Our laboratory is focused on understanding the molecular biology of membrane transport in a disease-related context covering Alzheimer’s disease and congenital disorders of glycosylation type II.
Related to Alzheimer’s, APP cleavage by gamma-secretase leads to amyloid beta peptide production, one possible cause of Alzheimer’s symptoms. gamma-secretase is composed of four proteins – presenilin, nicastrin, PEN-2 and APH-1 – which must come together for cleavage activity. Starting from the idea that Alzheimer’s disease might be slowed by inhibiting g-
secretase, we have now identified an endogenous inhibitor that prevents gamma-secretase complex assembly and activity and thus might be targeted for therapy (Spasic et al., 2007). Although all four components are present in the ER, their assembly into functional gamma-secretase is somehow restricted. Assembly begins with the binding of nicastrin to APH-1. This binding is competed early in the secretion pathway by Rer1p, a membrane receptor that retrieves proteins from the Golgi back to the ER. Rer1p binds to nicastrin, thus interfering with nicastrin’s ability to bind APH-1. Decreasing the amount of Rer1p led to an increase in gamma-secretase activity. Exactly what triggers Rer1p to release nicastrin and allow it to bind to APH-1, and subsequently to the other gamma-secretase components, remains to be determined. Preventing this release might provide a means to reduce gamma-secretase activity and thus amyloid plaque formation.
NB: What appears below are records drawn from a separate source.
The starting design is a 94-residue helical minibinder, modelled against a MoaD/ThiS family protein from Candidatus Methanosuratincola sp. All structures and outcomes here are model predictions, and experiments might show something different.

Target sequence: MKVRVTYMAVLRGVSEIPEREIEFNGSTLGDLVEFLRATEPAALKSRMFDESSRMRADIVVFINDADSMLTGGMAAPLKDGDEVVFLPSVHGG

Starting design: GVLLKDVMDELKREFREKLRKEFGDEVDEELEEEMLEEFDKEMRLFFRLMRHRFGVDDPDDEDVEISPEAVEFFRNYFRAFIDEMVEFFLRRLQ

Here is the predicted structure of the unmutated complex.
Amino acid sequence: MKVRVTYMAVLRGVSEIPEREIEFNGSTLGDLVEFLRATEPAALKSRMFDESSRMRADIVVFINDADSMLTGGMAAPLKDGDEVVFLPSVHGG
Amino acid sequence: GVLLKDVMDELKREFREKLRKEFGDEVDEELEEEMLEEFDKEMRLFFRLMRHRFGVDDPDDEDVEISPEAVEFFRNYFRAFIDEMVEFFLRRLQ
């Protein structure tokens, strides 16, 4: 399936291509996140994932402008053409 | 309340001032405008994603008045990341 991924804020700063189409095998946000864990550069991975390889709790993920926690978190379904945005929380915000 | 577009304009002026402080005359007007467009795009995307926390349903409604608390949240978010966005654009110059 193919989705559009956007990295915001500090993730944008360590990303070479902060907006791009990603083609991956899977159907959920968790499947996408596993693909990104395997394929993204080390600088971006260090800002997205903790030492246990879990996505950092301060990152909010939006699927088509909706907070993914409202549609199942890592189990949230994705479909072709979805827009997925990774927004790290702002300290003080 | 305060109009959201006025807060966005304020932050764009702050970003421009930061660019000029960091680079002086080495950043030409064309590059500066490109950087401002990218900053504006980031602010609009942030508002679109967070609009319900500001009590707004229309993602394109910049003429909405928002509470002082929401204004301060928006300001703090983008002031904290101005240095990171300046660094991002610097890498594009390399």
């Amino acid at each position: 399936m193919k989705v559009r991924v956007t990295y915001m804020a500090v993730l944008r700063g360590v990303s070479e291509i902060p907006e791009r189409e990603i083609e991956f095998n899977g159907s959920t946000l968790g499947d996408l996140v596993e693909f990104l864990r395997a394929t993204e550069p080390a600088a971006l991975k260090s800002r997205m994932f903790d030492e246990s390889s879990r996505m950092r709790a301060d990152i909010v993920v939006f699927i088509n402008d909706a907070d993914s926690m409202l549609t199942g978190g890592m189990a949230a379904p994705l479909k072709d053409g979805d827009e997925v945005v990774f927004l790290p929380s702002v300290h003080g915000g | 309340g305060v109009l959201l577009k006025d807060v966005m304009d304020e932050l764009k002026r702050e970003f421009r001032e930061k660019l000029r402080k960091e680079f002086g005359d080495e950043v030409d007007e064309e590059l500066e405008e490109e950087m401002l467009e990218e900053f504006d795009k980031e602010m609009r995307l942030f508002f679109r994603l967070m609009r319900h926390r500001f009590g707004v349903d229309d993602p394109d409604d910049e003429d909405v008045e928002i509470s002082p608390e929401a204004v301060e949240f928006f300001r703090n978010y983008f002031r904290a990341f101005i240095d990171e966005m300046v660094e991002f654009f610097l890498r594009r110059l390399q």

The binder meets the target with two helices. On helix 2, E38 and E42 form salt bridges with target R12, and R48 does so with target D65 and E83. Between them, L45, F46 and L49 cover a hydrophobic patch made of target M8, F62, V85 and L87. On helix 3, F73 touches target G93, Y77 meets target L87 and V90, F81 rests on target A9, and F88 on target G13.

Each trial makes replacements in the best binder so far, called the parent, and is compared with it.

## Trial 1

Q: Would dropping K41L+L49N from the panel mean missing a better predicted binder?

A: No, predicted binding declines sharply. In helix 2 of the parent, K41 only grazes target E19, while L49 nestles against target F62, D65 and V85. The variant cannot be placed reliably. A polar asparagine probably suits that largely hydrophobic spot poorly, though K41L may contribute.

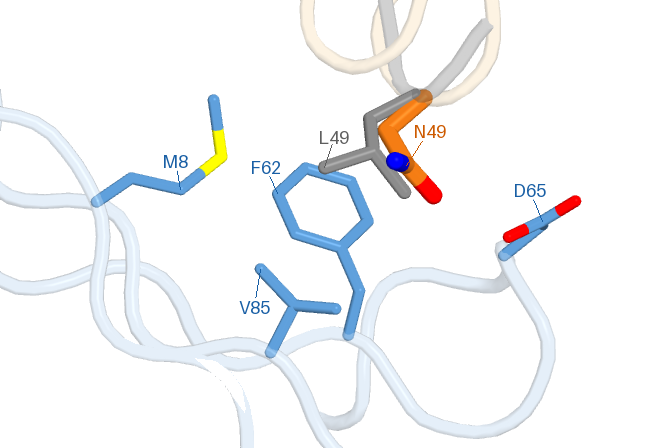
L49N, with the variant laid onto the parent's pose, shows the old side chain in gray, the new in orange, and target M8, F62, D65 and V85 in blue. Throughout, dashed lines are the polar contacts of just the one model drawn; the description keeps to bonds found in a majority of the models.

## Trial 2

Sporadic Alzheimer’s disease is also characterized by dysfunctions in the neuronal endo-lysosomal system. In this context, we hypothesize that the differential localization of distinct gamma-secretase complexes and substrates at the cell surface and endosomes is part of the mechanism defining specificity in intramembrane proteolysis. We are currently applying high-resolution confocal microscopy to resolve this microdomain association of APP and gamma-secretase components. In addition, we use superparamagnetic nanoparticles for neuronal endosomal targeting. Magnetic isolation followed by ‘organellar proteomics’ will generate proteome inventories of axonal and dendritic endosomal carriers and identify novel early biomarkers for endosomal dysfunction in Alzheimer’s disease and beyond. In a related line of research, we are screening a 10K small-compound library for their effects on inducing axonal and dendritic outgrowth/arborization using a medium-to-high throughput InCell1000 system.
In CDG-II, we identified mutations in sub-units of the COG complex, which are now being used to study the role of this complex in maintaining Golgi-integrity. In a collaborative effort, we also identified patients with mutations in a sub-unit of the V-ATPase linking pH-dependency to proper glycosylation.